Leading An Industry: An Interview with Lars Wittig

Date of publishing: 16/02/2017 00:00

Regus has built its reputation as the world’s leading provider of serviced workspaces—with business centers, executive suites, conference rooms, lounges, and virtual offices—spanning 3000 locations, 900 cities, and 120 countries. For over two decades, their business has surged alongside fluctuating work trends, changing office cultures, and shifting demographics. 

 

Lars Wittig, Country Manager for Regus Philippines, is excited to be at the forefront of this industry. In developing the 24 different Regus centers across the country, he deals with region- specific conditions, advantages, and obstacles; from Metro Manila traffic to the localized characteristics of different locales. 

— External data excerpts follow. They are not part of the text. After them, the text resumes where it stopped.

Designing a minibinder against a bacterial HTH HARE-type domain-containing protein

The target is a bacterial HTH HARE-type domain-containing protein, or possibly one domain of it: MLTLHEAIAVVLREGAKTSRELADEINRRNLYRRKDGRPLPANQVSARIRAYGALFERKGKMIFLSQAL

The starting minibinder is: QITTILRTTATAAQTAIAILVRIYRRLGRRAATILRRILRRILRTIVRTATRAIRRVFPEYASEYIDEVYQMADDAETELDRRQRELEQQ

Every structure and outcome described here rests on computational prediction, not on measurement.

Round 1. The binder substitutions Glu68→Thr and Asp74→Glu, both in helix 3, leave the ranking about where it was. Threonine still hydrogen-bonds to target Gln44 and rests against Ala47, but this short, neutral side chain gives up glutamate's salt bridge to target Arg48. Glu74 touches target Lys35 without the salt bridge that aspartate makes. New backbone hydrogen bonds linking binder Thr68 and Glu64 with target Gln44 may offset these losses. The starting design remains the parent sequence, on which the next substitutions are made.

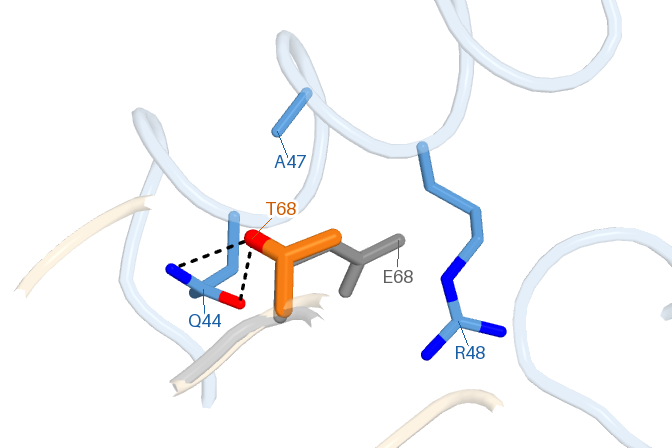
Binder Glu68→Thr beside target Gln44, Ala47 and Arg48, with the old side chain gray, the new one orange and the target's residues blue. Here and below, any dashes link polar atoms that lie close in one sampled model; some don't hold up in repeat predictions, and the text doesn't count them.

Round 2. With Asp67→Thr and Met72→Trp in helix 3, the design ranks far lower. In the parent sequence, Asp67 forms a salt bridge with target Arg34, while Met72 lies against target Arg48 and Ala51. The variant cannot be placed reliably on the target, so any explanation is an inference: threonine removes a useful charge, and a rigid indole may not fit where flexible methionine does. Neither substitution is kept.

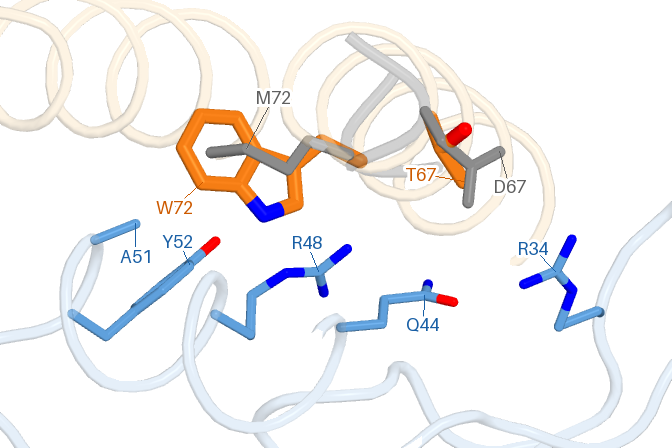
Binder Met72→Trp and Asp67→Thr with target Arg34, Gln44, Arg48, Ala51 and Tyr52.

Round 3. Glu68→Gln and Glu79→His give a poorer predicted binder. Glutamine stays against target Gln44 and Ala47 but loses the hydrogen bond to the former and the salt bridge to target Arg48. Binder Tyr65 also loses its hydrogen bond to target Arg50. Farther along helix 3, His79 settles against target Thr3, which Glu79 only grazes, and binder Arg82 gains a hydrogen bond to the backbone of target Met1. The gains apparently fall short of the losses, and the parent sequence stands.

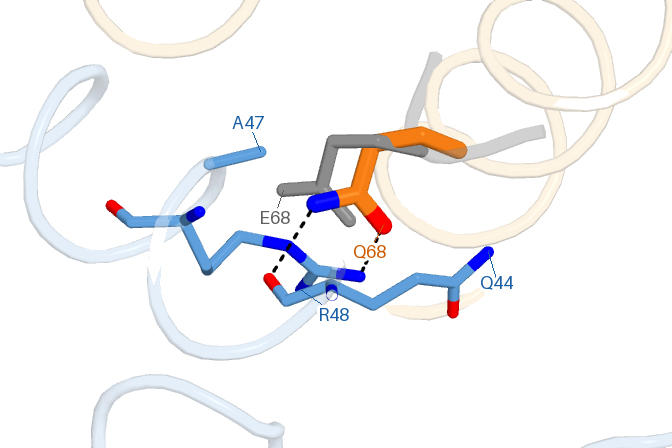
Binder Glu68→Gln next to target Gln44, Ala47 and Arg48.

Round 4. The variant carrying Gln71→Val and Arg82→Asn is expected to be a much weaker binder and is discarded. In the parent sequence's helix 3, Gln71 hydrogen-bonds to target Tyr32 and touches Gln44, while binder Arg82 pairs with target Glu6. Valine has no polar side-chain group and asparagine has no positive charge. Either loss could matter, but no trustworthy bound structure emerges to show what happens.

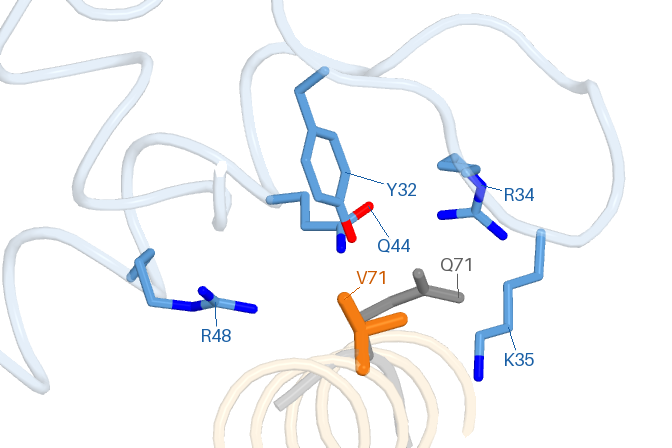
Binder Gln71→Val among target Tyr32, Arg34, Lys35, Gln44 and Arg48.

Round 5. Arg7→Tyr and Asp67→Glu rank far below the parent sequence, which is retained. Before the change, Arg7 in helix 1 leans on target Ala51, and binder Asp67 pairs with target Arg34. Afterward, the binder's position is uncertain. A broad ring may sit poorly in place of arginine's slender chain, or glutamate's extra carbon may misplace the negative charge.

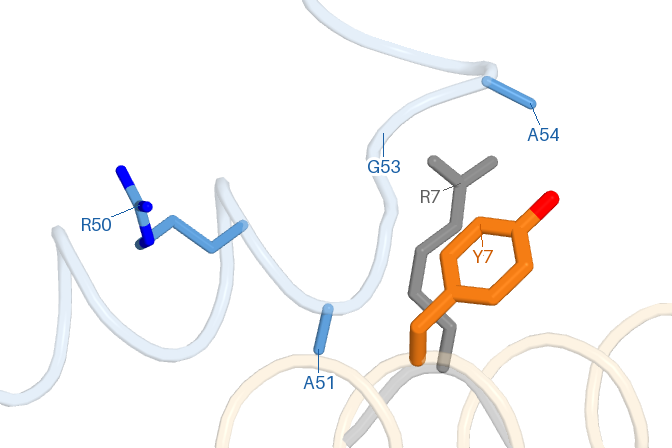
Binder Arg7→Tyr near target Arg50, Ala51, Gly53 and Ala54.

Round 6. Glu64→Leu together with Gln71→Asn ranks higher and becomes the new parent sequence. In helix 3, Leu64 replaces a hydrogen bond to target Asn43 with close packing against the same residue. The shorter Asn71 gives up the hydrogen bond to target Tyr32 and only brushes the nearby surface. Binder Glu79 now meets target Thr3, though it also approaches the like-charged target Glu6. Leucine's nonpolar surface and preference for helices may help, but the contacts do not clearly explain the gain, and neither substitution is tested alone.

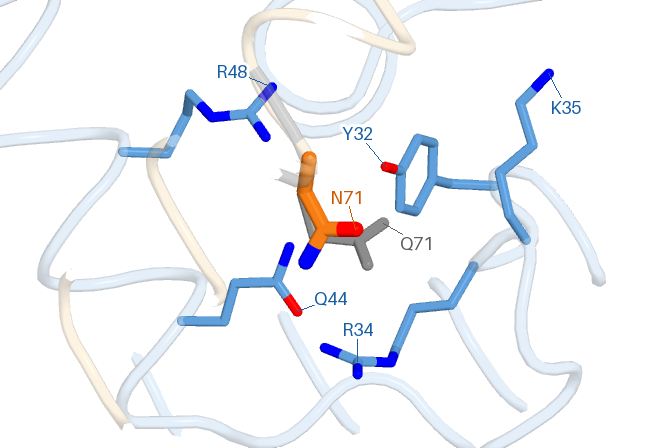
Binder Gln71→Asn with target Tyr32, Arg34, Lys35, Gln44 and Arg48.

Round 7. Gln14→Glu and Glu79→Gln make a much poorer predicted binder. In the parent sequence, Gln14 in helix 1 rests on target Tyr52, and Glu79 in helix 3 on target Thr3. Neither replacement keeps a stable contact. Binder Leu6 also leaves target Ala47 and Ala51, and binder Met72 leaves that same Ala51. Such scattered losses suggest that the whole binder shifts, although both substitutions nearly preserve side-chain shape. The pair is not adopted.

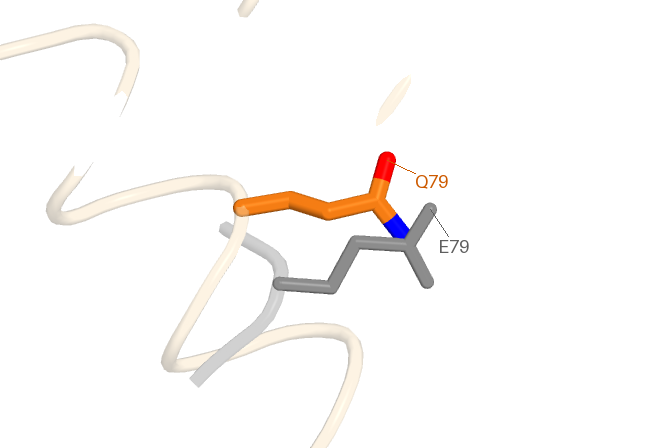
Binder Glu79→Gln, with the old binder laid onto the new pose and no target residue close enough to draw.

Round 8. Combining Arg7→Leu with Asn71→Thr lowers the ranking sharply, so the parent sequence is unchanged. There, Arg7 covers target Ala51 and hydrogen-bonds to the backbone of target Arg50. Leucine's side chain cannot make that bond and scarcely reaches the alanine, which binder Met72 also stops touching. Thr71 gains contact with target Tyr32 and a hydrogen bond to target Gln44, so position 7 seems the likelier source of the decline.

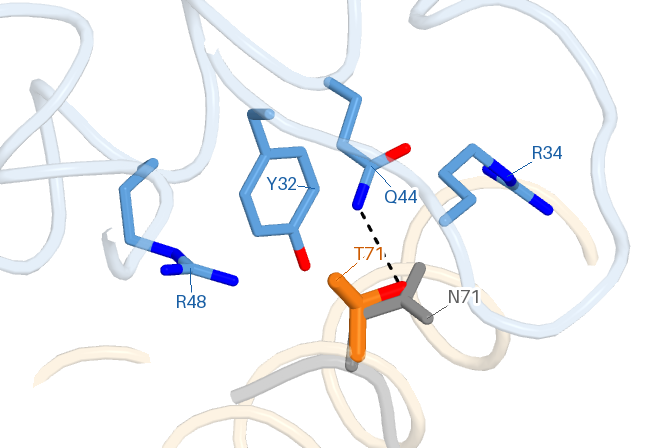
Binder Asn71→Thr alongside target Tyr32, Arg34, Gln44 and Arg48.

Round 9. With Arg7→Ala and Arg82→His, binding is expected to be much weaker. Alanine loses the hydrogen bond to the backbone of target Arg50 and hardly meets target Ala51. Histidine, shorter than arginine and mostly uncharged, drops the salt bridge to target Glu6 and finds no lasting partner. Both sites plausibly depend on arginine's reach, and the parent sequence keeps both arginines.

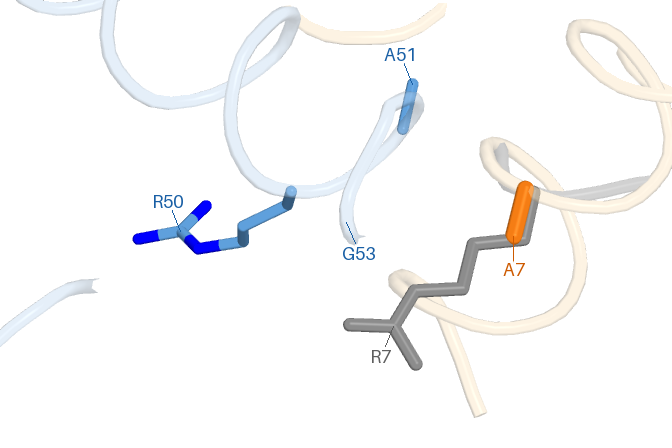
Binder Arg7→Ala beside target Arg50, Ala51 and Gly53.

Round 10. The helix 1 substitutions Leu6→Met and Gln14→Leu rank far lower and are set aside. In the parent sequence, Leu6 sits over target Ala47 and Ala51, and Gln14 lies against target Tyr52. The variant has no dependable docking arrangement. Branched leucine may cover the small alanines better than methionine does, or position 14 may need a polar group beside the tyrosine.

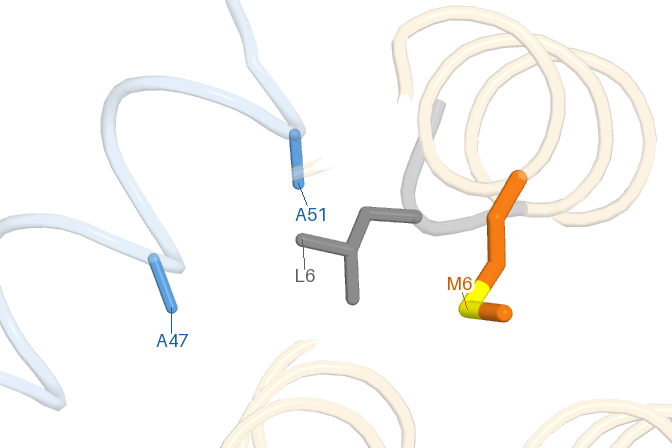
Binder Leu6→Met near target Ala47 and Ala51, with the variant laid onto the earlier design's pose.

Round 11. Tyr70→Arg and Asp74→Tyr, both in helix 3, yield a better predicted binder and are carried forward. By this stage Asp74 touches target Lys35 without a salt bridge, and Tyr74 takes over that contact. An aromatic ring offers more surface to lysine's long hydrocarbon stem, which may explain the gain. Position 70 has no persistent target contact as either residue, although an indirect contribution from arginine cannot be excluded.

Regus, Net Park Philippines

 

In the thick of the Asian financial crisis in 1999, Regus established its very first office space in the Philippines, at The Enterprise Center in Makati. “That was very remarkable timing,” begins Lars Wittig. “Investors, corporations, big companies— regardless of industry—were circumventing not just the Philippines, but also Southeast and East Asia. We did the opposite... It, very quickly, became a very big success for us, but also for The Enterprise Center landlords and of course, the Philippines.” 

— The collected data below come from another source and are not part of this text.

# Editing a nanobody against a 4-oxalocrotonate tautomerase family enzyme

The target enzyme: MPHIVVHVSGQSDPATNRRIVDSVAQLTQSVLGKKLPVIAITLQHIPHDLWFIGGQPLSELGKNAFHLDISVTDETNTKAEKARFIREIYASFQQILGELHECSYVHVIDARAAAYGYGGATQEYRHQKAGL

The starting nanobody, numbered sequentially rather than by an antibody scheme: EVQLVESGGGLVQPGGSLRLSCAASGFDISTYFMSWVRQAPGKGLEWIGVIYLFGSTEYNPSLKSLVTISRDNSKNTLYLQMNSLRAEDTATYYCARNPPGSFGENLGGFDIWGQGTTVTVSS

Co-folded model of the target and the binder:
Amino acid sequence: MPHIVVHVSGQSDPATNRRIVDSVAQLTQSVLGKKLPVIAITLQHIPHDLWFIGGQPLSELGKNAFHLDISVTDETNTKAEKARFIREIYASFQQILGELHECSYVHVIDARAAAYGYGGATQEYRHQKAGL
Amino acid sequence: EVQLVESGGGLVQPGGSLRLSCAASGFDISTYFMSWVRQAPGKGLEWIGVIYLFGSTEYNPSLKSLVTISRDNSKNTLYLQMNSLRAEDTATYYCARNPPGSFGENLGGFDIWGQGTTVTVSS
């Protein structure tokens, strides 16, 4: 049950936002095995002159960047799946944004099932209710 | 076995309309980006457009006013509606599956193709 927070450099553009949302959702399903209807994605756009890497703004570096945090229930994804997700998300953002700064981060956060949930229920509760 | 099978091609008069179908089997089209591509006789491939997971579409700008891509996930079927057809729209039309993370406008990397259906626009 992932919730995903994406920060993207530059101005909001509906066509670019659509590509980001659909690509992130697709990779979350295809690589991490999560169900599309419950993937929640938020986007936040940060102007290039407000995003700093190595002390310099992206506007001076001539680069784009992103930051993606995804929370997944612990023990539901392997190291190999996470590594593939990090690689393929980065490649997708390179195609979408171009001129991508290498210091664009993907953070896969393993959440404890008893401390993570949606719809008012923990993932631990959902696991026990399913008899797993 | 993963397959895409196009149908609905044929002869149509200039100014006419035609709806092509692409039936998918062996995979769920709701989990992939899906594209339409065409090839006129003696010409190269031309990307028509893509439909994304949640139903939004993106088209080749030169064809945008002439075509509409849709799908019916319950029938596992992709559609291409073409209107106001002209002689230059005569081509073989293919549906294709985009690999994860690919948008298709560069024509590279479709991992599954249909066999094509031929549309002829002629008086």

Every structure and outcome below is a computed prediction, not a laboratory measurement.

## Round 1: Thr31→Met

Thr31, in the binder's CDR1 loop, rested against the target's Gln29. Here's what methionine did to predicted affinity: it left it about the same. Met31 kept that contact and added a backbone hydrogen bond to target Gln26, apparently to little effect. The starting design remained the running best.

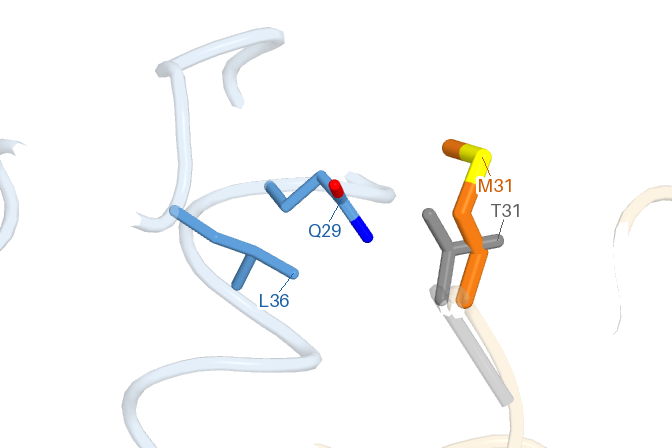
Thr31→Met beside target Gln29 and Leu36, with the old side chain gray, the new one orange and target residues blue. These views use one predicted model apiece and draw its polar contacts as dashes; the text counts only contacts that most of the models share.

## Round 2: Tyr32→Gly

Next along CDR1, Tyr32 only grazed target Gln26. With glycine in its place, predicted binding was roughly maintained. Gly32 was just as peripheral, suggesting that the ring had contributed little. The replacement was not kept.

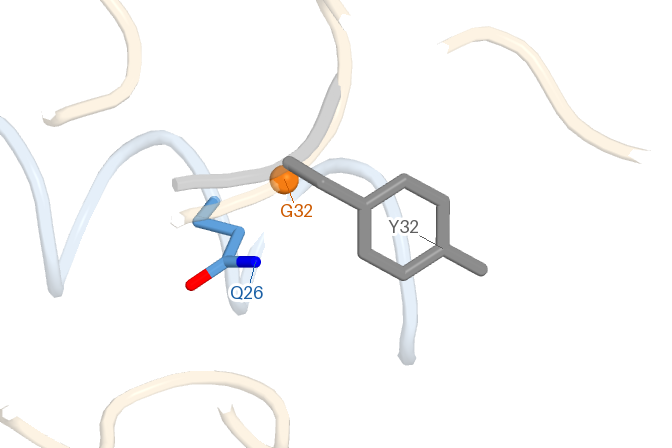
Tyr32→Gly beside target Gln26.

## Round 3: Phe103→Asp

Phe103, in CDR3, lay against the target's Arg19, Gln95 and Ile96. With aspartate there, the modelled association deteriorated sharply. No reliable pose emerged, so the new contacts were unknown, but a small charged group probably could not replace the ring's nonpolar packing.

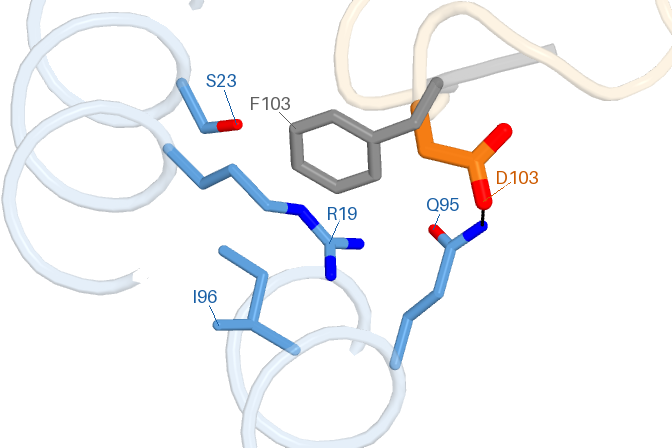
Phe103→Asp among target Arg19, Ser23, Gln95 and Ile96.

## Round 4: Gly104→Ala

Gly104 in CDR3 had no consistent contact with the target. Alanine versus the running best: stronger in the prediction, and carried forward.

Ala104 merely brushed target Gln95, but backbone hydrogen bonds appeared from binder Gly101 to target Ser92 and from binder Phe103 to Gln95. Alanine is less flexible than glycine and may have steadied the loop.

Regus, Net Park Philippines

 

Several companies saw an opportunity to “test the waters” in the country and so the flexibility offered by Regus became an attractive selling point. “Luckily, many of them decided the Philippines was a viable market, and these companies would stay with us and wait until the awful times got better,” Wittig narrates. Back then, Regus acted as an incubator for those companies as well as for the Enterprise Center, marking the beginnings of one of Regus’ core principles: inclusive growth. 

 

For Wittig, it helps to be aware of the modern landscape, keeping up with technology, and embracing global trends. Particularly, “The shared economy—that’s the way to go. We believe, very much, that plays into our hands. We believe that we are representing that shared economy as well... That is what we are embracing.” 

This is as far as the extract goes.